Свидания в непогоду - [85]
Спуск. Шуршат, нагоняя друг друга, колеса. По задку машины непрерывно и дробно стучит взвихренный движением гравий; треск его напоминает электрические разряды. А дорога бежит всё дальше; другая, чуть у́же, пересекает ее. На белом столбе торчат стрелки-указатели. «Быстрый Ручей. 18 км», — успевает прочитать Тугаев. — «Снегиревка. 7 км», «Отрада. 23 км».
— Хорошие у вас названия, — говорит он, ни к кому особенно не обращаясь. — Отрада, Быстрый Ручей… И ваше тоже отличное, — улыбается он Вале, узнав в пути, откуда она. — Горы! Приятно жить и работать в таких местах…
Из приличия Валя тоже улыбается, но ей кажется, что в очках лектора какие-то холодные искорки посмеиваются над нею. «Живи да работай!» — слышит она голос Лопатина и молча опускает голову.

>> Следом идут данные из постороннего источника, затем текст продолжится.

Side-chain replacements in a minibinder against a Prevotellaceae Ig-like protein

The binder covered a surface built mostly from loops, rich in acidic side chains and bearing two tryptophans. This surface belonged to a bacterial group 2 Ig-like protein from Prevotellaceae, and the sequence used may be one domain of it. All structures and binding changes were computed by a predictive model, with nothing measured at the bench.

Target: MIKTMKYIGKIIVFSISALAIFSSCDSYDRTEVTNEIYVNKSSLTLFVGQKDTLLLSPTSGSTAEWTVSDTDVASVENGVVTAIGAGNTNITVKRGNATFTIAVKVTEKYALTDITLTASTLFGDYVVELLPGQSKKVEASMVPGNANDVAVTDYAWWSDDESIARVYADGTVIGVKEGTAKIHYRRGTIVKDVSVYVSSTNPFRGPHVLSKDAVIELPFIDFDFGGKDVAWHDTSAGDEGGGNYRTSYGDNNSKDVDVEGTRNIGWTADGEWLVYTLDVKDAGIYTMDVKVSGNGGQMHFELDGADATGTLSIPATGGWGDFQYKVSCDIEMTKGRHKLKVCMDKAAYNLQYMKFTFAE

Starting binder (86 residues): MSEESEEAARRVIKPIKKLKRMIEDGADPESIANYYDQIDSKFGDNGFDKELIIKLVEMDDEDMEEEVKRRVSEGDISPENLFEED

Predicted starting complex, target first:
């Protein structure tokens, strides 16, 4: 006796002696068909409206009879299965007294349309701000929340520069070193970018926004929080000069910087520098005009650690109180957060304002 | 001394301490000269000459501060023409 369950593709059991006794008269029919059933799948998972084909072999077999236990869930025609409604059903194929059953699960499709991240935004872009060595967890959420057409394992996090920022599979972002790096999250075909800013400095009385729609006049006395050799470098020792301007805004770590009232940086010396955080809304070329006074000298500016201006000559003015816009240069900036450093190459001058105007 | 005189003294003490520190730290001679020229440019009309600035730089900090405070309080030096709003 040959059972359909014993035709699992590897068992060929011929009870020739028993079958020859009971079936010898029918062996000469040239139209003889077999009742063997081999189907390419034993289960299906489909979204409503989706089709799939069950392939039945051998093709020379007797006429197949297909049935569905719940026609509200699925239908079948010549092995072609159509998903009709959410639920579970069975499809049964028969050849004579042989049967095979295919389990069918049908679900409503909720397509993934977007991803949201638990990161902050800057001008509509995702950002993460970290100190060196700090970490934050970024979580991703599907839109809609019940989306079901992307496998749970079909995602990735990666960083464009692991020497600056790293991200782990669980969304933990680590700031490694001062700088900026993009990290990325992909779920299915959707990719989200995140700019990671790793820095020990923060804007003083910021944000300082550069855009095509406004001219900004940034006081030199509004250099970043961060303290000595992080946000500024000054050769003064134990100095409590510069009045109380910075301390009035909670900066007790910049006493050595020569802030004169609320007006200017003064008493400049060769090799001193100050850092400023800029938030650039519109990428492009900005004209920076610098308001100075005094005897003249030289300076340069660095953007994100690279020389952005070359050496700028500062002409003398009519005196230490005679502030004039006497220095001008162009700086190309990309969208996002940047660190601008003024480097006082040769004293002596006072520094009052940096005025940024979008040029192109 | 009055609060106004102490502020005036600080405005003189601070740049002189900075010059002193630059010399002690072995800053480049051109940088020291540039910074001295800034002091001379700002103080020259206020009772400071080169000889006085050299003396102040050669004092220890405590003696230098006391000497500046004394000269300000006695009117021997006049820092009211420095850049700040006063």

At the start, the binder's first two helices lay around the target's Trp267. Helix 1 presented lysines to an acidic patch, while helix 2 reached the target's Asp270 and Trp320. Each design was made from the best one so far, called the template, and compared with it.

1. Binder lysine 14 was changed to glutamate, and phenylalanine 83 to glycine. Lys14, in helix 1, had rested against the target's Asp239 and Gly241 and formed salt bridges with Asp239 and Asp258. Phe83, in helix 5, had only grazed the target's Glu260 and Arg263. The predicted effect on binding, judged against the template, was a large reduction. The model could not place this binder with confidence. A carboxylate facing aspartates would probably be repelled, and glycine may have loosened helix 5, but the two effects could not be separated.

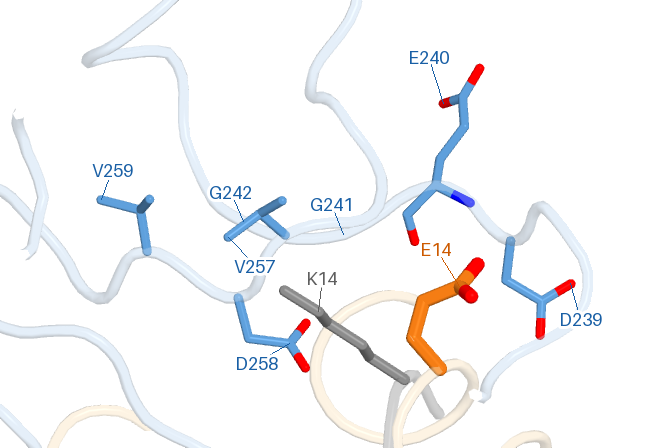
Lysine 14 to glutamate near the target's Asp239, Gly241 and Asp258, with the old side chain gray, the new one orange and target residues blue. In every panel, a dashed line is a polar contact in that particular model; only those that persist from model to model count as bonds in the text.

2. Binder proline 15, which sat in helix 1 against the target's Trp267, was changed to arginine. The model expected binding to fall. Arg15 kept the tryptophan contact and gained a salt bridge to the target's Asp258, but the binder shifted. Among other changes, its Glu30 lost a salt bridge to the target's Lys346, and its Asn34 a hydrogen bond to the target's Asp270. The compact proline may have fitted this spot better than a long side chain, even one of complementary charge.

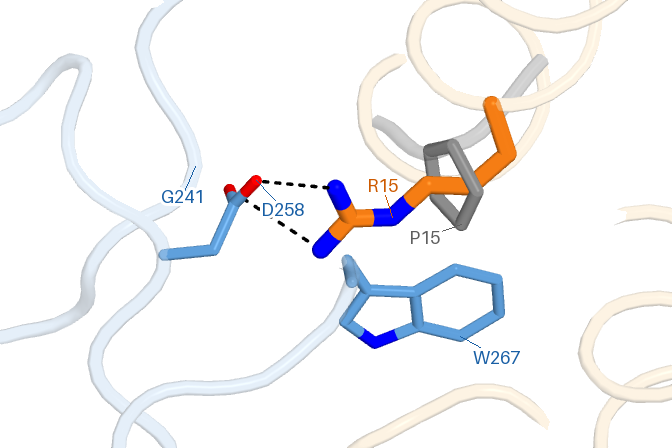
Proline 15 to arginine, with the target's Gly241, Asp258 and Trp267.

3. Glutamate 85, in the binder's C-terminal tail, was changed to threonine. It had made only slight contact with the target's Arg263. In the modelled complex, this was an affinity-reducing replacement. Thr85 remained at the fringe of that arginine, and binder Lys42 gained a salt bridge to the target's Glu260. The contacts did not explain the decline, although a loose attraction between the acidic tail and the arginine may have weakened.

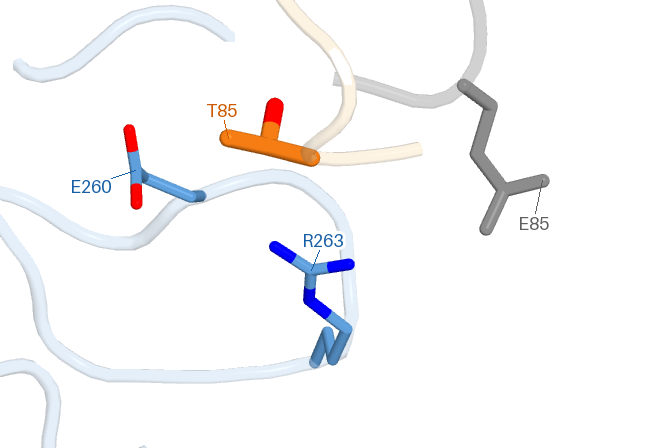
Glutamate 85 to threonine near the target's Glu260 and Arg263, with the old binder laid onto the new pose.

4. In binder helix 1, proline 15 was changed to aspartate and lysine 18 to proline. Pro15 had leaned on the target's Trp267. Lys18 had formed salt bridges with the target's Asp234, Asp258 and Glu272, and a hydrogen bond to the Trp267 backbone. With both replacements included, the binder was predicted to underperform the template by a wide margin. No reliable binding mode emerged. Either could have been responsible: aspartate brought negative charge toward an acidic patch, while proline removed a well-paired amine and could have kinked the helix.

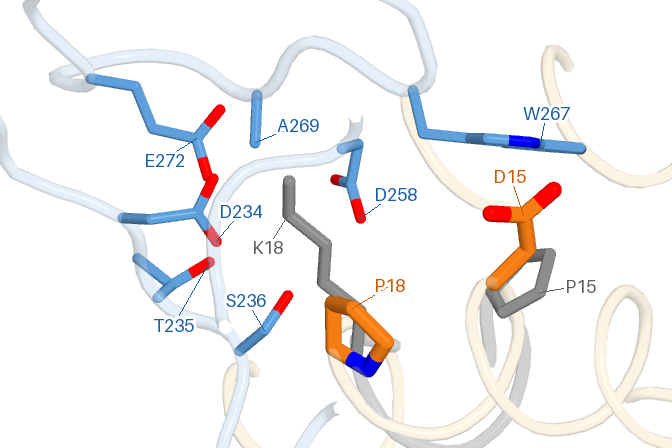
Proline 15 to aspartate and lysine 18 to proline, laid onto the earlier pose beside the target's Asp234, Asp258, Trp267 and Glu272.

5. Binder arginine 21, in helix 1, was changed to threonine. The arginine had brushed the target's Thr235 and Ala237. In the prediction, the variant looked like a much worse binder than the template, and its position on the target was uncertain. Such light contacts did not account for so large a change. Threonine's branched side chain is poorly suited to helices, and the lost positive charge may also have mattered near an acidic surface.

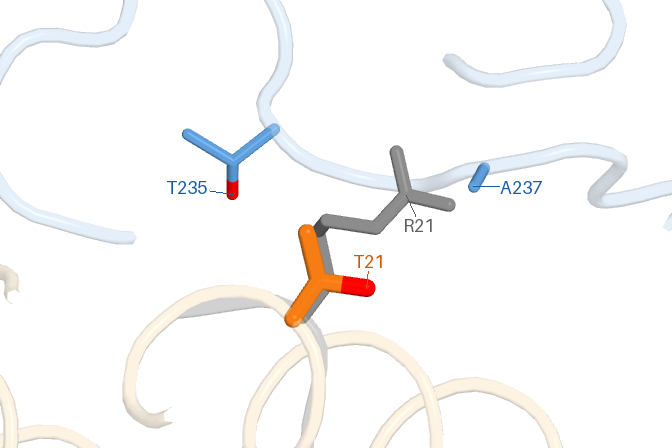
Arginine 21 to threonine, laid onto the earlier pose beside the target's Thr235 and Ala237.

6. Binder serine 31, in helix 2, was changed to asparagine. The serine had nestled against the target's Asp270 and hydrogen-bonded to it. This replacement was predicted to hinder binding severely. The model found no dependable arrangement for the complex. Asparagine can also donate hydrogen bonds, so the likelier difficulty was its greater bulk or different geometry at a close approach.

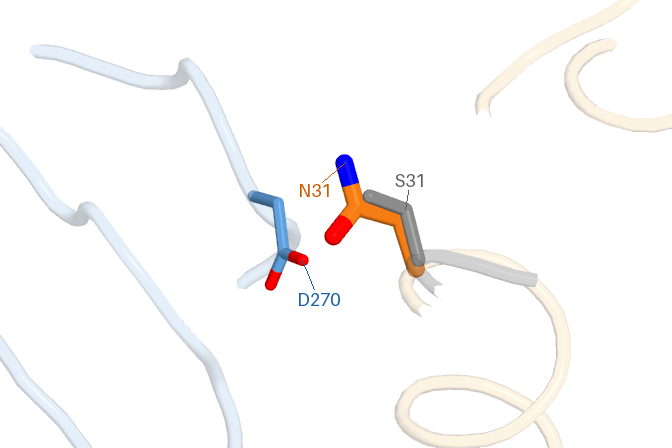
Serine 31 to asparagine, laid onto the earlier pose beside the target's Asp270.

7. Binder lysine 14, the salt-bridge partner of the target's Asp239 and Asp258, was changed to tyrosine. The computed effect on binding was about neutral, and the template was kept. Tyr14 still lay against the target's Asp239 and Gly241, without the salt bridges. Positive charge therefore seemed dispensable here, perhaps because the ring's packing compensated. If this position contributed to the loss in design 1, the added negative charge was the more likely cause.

— Названия хорошие, верно, — поворачивается Бродова, и круглое лицо ее, обветренное, с нестираемыми складками в уголках губ, становится на миг ребячливым. Но уже в следующую секунду изменившийся, озабоченный взгляд ее останавливается на инструкторе: — В «Ручье», Вася, у нас сколько вывезли?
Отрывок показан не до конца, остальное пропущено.